For airfoils the rules are more complicated and are described in Wind Tunnel Testing. For airfoils, the diameter is generally taken as the chord.
For “odd shaped” objects, it’s a matter of judgement and convention to determine the diameter.

Density

This is simply the density at wherever the velocity is chosen. For incompressible fluids, that’s pretty simple. For compressible fluids it’s more complicated. With Wind Tunnel Testing it’s the free-stream density of the fluid.

Viscosity

This, I think, is where most students get into trouble. If you use dynamic viscosity and density, it’s easy to get into trouble with the units. My advice to students is to use the kinematic viscosity $\nu$ whenever possible, which means that we use the second form of the Reynolds number. The units for this (unless you’re given it in stokes or centistokes, in which cases you’ll need to convert it) are $\frac{length^2}{time}$ , which cancel nicely with the other dimensions. For water and air, the two fluids we mostly test in my course, the properties are in my monograph Variation in Viscosity, along with a discussion of viscosity in general.

Some Examples

Let’s take a couple of examples. The first one comes from the valve loss coefficient example in our discussion on flow metering. We have a 1.48″ diameter pipe with water flowing through it at 15.9 gallons per minute. What is the Reynolds Number?

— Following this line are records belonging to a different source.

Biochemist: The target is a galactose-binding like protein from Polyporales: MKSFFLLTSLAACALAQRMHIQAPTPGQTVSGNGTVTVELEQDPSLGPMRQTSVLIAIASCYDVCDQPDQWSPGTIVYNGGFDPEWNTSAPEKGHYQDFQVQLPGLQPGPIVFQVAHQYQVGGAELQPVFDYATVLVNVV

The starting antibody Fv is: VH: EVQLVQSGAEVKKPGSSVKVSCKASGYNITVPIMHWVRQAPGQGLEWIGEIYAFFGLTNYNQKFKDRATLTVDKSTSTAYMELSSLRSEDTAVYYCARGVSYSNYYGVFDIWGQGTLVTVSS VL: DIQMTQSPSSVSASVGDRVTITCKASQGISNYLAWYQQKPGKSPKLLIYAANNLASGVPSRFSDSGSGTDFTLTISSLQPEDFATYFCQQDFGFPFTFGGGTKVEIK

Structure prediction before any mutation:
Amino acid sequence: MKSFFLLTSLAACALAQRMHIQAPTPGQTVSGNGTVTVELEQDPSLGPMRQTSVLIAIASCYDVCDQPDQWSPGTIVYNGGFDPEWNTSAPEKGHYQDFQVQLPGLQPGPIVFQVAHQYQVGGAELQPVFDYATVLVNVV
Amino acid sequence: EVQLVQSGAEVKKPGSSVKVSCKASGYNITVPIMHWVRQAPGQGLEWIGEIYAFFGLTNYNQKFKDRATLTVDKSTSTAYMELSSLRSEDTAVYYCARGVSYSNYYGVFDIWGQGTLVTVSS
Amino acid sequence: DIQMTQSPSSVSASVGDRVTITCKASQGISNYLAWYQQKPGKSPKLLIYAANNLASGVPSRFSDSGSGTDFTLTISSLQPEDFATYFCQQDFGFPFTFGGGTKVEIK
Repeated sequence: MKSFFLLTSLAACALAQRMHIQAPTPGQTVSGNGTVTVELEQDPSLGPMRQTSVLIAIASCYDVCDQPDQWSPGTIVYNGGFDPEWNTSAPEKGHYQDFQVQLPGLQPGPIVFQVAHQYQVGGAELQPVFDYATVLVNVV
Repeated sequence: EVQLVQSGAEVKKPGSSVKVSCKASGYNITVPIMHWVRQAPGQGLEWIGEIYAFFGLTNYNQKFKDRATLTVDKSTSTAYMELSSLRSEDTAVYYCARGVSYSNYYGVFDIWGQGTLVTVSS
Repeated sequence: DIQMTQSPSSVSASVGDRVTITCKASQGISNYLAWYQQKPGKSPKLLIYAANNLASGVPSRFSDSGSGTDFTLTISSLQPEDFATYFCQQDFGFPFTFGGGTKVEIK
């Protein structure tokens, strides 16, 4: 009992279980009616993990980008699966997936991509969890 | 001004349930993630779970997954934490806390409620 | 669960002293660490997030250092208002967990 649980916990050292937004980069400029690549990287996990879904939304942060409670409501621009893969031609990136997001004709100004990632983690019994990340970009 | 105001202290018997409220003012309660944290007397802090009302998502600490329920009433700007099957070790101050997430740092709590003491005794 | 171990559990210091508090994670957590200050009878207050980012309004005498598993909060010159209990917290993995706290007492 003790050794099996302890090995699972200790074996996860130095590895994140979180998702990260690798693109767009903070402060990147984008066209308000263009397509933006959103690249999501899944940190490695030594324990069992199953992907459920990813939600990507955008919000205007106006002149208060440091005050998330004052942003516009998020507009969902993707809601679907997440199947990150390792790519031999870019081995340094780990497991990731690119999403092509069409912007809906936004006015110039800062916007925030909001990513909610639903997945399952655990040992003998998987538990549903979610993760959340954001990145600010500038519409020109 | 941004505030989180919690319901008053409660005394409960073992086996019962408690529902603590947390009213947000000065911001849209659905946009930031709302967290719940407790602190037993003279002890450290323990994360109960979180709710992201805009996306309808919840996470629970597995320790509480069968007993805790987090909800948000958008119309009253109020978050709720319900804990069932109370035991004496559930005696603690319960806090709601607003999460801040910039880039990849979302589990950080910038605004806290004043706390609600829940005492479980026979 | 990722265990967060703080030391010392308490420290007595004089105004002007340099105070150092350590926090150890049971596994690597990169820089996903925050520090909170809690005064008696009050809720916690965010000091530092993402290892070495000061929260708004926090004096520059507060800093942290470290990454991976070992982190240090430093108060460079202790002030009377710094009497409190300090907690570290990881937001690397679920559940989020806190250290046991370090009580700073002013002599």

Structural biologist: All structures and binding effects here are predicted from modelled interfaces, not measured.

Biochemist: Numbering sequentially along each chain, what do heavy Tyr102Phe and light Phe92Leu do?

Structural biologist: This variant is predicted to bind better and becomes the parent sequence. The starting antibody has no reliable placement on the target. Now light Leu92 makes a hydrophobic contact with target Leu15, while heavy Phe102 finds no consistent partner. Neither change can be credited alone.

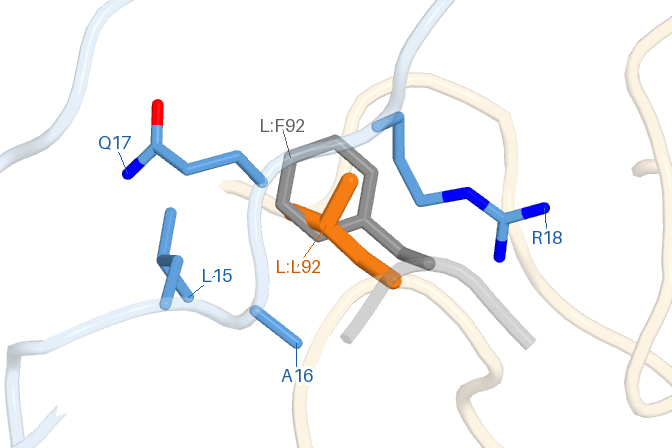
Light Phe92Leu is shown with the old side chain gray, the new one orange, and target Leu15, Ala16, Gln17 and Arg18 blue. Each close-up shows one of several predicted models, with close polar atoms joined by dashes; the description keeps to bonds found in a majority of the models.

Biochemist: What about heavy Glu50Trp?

From that example, we computed that the average velocity in the pipe was 35.38 in/sec. From the monograph Variation in Viscosity, the kinematic viscosity of water is $\nu=10.877\times10^{-6}\frac{ft^{2}}{sec}$ . Using the formula above, by direct substitution (and a quick units conversion) we have

$R_{e}=\frac{VD}{\nu}=\frac{35.58\frac{in}{sec}\times1.48\,in}{10.877\times10^{-6}\frac{ft^{2}}{sec}\times\left(12\frac{in}{ft}\right)^{2}}=33,431$

As another example, consider a USGA standard golf ball, which is 1.68 in. in diameter. If it flies through still air at 50 mph at an altitude of 600′, on a standard day what is the Reynolds Number?

Working with US units, one of the trickiest decisions we have to make in fluid mechanics (and sometimes in solid mechanics too) is whether to work in feet or inches. The previous example did so in inches, converting the kinematic viscosity to $\frac{in^2}{sec}$ . For this one we’ll do it in feet. Which one you pick is up to you; the one you use is the one where error is least likely. (For very small values of distance, the significant digits problem comes into play.)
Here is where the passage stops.